**GIVEN RECORDS**
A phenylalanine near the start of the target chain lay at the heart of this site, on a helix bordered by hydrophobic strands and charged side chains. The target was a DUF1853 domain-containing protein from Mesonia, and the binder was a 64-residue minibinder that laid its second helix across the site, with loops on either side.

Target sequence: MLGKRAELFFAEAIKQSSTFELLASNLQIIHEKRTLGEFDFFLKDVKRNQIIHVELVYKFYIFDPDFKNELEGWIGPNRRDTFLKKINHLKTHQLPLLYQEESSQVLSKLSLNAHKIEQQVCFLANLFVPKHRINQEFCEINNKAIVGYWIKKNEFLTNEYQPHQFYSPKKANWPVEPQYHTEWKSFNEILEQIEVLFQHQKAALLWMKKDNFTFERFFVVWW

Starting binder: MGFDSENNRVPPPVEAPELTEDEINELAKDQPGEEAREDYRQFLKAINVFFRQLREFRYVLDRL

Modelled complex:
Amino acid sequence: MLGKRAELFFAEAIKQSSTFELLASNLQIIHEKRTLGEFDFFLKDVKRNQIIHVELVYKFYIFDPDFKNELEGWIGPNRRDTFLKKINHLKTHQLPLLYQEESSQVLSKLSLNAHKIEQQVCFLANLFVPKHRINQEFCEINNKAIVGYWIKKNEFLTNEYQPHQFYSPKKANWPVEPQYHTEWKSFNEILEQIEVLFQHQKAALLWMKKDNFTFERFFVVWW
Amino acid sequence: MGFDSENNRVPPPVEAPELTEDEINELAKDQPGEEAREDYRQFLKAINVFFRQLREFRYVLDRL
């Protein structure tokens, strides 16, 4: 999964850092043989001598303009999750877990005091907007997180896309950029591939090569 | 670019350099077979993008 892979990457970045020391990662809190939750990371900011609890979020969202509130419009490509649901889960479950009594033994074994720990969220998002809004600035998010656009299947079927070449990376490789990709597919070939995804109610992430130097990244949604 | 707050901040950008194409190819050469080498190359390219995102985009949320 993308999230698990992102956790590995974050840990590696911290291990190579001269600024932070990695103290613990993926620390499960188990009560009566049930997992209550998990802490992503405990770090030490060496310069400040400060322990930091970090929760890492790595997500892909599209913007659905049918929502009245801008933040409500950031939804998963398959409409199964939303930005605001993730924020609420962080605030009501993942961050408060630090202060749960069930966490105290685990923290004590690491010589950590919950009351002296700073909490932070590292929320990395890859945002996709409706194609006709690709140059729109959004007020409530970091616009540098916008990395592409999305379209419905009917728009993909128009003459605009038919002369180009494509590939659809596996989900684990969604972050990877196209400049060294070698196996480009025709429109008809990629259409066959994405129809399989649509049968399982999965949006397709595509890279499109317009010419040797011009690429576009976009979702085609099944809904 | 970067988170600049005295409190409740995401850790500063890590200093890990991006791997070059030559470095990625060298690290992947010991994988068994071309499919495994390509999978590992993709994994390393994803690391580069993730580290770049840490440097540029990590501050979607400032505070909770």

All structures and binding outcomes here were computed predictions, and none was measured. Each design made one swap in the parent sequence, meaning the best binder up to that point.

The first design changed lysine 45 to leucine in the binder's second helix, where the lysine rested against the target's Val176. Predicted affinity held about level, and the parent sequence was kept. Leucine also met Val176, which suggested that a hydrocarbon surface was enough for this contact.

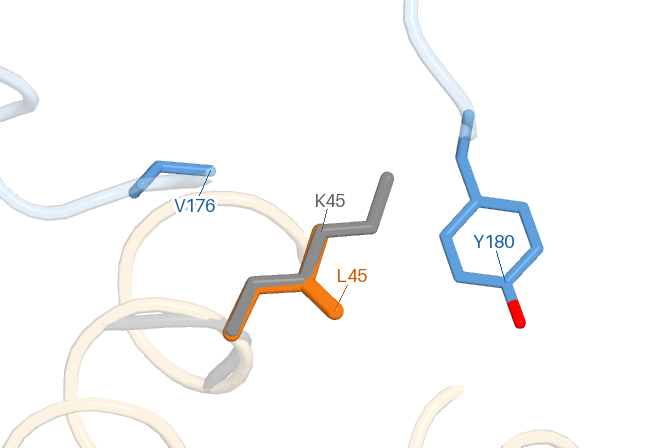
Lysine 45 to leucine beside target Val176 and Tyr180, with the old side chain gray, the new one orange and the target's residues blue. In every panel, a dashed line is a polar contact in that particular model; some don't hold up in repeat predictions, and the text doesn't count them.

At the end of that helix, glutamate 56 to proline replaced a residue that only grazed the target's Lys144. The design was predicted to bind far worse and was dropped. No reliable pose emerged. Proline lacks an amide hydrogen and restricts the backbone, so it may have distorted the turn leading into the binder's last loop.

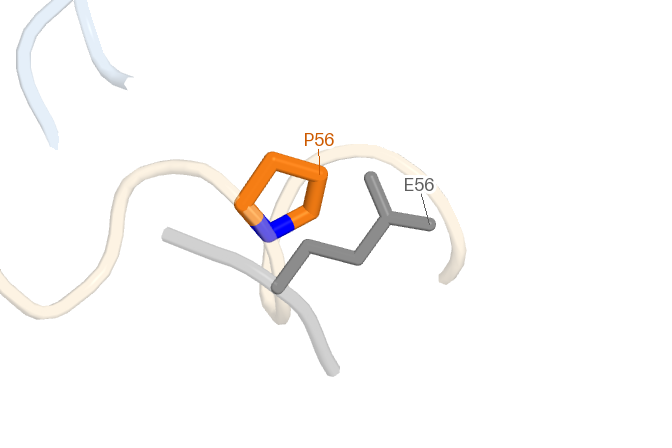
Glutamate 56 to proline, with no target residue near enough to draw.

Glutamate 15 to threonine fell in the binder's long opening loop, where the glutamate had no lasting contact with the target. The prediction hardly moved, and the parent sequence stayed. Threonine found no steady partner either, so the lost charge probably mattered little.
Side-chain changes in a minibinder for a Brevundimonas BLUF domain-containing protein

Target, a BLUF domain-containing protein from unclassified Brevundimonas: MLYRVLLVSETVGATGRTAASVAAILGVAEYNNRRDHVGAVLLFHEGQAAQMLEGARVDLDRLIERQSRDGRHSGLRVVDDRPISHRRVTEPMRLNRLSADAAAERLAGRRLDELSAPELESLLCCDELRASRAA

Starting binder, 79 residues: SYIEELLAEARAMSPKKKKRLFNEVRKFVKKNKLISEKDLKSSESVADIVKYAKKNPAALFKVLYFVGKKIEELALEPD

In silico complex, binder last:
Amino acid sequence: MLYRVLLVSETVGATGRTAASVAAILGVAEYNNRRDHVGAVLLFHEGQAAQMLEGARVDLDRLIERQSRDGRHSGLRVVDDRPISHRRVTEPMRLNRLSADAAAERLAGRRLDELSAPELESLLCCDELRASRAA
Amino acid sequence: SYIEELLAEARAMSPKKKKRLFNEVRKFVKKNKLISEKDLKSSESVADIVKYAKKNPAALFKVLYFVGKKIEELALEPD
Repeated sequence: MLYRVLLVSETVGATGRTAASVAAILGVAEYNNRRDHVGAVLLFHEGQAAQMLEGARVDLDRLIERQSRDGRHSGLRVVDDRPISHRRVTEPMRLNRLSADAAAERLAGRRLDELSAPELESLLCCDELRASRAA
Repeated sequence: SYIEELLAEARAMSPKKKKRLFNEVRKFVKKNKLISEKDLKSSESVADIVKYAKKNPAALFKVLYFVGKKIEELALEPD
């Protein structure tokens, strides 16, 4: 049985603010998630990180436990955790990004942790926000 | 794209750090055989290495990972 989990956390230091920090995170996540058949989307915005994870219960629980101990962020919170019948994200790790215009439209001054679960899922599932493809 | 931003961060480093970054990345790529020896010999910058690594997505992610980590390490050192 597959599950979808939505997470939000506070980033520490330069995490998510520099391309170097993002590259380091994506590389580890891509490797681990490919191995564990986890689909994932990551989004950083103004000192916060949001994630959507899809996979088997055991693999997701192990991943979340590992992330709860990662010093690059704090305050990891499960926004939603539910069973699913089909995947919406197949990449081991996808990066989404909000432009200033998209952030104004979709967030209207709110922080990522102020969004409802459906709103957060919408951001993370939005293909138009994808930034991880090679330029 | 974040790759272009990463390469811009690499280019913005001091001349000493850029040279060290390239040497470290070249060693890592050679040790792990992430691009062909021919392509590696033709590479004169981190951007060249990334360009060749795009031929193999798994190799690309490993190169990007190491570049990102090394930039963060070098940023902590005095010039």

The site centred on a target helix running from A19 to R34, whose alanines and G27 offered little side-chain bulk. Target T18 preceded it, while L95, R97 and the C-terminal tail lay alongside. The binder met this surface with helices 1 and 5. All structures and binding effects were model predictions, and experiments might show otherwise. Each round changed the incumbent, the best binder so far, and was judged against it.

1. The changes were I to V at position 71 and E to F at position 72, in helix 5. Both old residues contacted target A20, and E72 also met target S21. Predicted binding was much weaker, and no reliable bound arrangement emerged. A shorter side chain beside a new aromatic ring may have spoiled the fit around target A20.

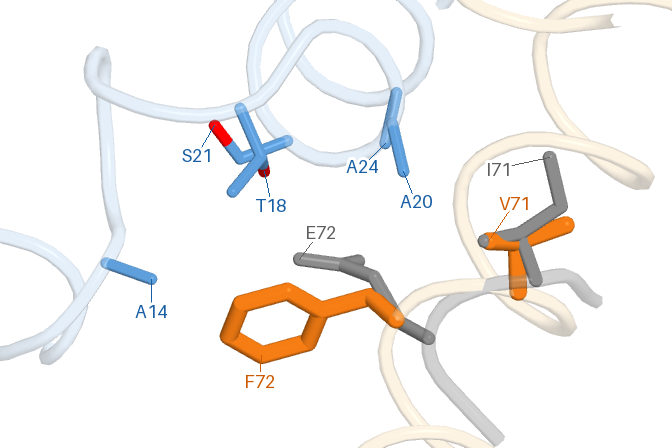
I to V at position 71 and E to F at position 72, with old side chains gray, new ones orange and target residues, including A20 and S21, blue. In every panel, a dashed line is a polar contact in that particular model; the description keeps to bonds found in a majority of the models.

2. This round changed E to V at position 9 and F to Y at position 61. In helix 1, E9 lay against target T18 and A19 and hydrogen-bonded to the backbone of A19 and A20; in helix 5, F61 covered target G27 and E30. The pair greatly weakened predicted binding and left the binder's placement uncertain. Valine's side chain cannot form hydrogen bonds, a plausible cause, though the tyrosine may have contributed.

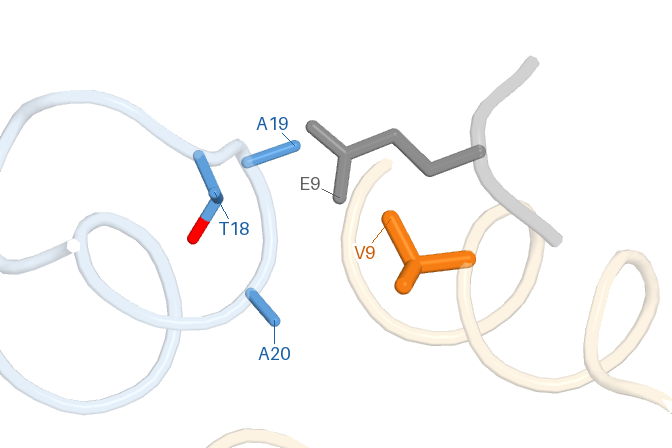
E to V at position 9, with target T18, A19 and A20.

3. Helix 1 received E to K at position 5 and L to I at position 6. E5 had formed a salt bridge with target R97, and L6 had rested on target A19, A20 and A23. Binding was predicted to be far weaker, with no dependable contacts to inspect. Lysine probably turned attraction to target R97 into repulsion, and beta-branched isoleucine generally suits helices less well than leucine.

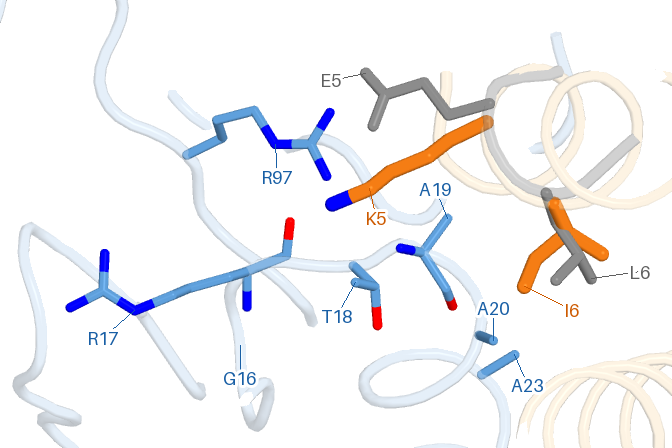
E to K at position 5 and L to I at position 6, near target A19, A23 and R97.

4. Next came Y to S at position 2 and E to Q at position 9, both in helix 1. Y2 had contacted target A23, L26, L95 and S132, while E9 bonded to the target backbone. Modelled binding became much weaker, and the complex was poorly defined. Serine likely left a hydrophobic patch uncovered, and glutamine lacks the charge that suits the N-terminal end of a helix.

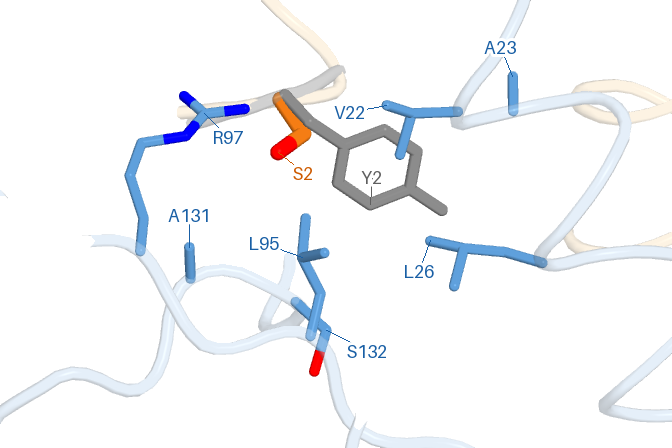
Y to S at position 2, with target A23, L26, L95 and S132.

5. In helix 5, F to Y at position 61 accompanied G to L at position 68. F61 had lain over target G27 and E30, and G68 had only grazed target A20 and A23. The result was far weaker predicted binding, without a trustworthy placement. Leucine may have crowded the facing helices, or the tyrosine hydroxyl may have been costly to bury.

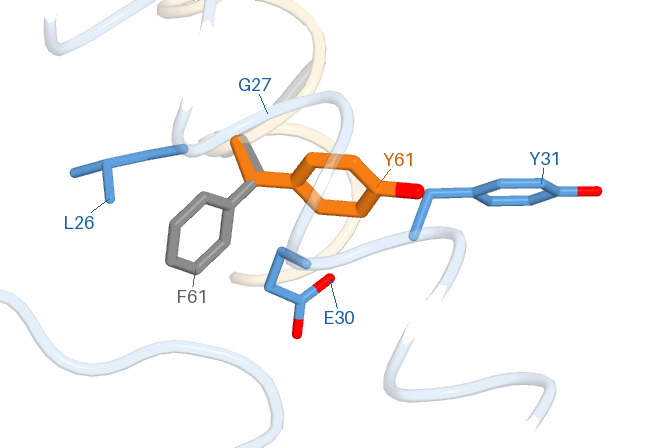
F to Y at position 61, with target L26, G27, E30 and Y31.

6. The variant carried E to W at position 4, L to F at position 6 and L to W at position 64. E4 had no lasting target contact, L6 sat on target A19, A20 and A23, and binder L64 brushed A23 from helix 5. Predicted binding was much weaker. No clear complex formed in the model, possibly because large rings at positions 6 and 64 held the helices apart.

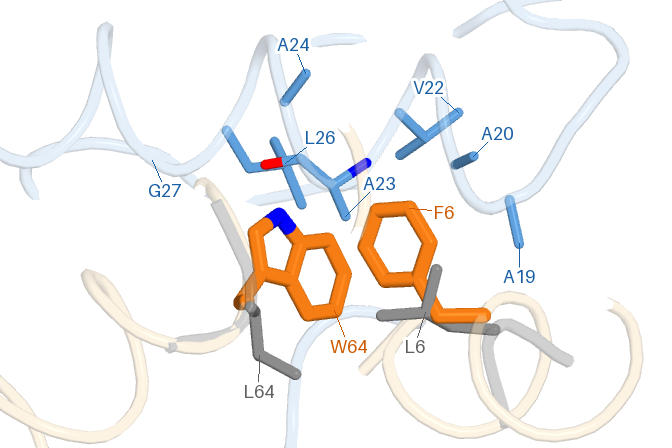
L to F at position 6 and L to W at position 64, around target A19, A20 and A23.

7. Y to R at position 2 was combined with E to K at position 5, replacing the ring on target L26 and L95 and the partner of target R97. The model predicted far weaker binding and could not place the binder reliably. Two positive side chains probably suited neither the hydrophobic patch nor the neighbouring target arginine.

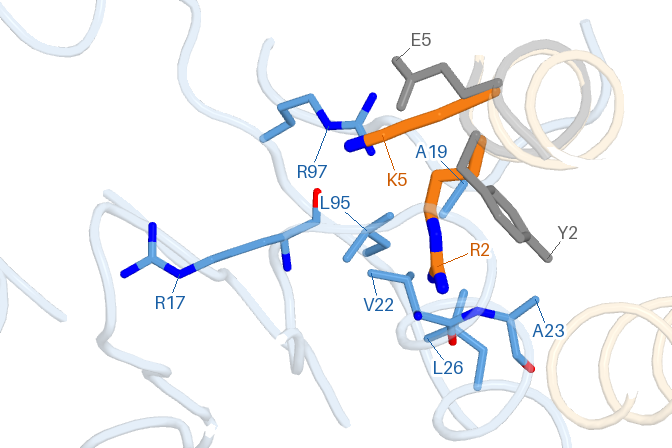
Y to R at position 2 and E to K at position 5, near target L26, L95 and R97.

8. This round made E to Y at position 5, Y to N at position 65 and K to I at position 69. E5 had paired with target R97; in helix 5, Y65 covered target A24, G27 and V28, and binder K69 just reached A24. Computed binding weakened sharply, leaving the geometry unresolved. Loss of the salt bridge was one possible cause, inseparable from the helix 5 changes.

**WHAT YOU ARE ASKED TO DO**
Give again the stretch of the entries above that begins at the line with "5. In helix" and ends at the line with "F to Y at position 61, with", word for word, with no pictures.

**WORKED SOLUTION**
5. In helix 5, F to Y at position 61 accompanied G to L at position 68. F61 had lain over target G27 and E30, and G68 had only grazed target A20 and A23. The result was far weaker predicted binding, without a trustworthy placement. Leucine may have crowded the facing helices, or the tyrosine hydroxyl may have been costly to bury.

F to Y at position 61, with target L26, G27, E30 and Y31.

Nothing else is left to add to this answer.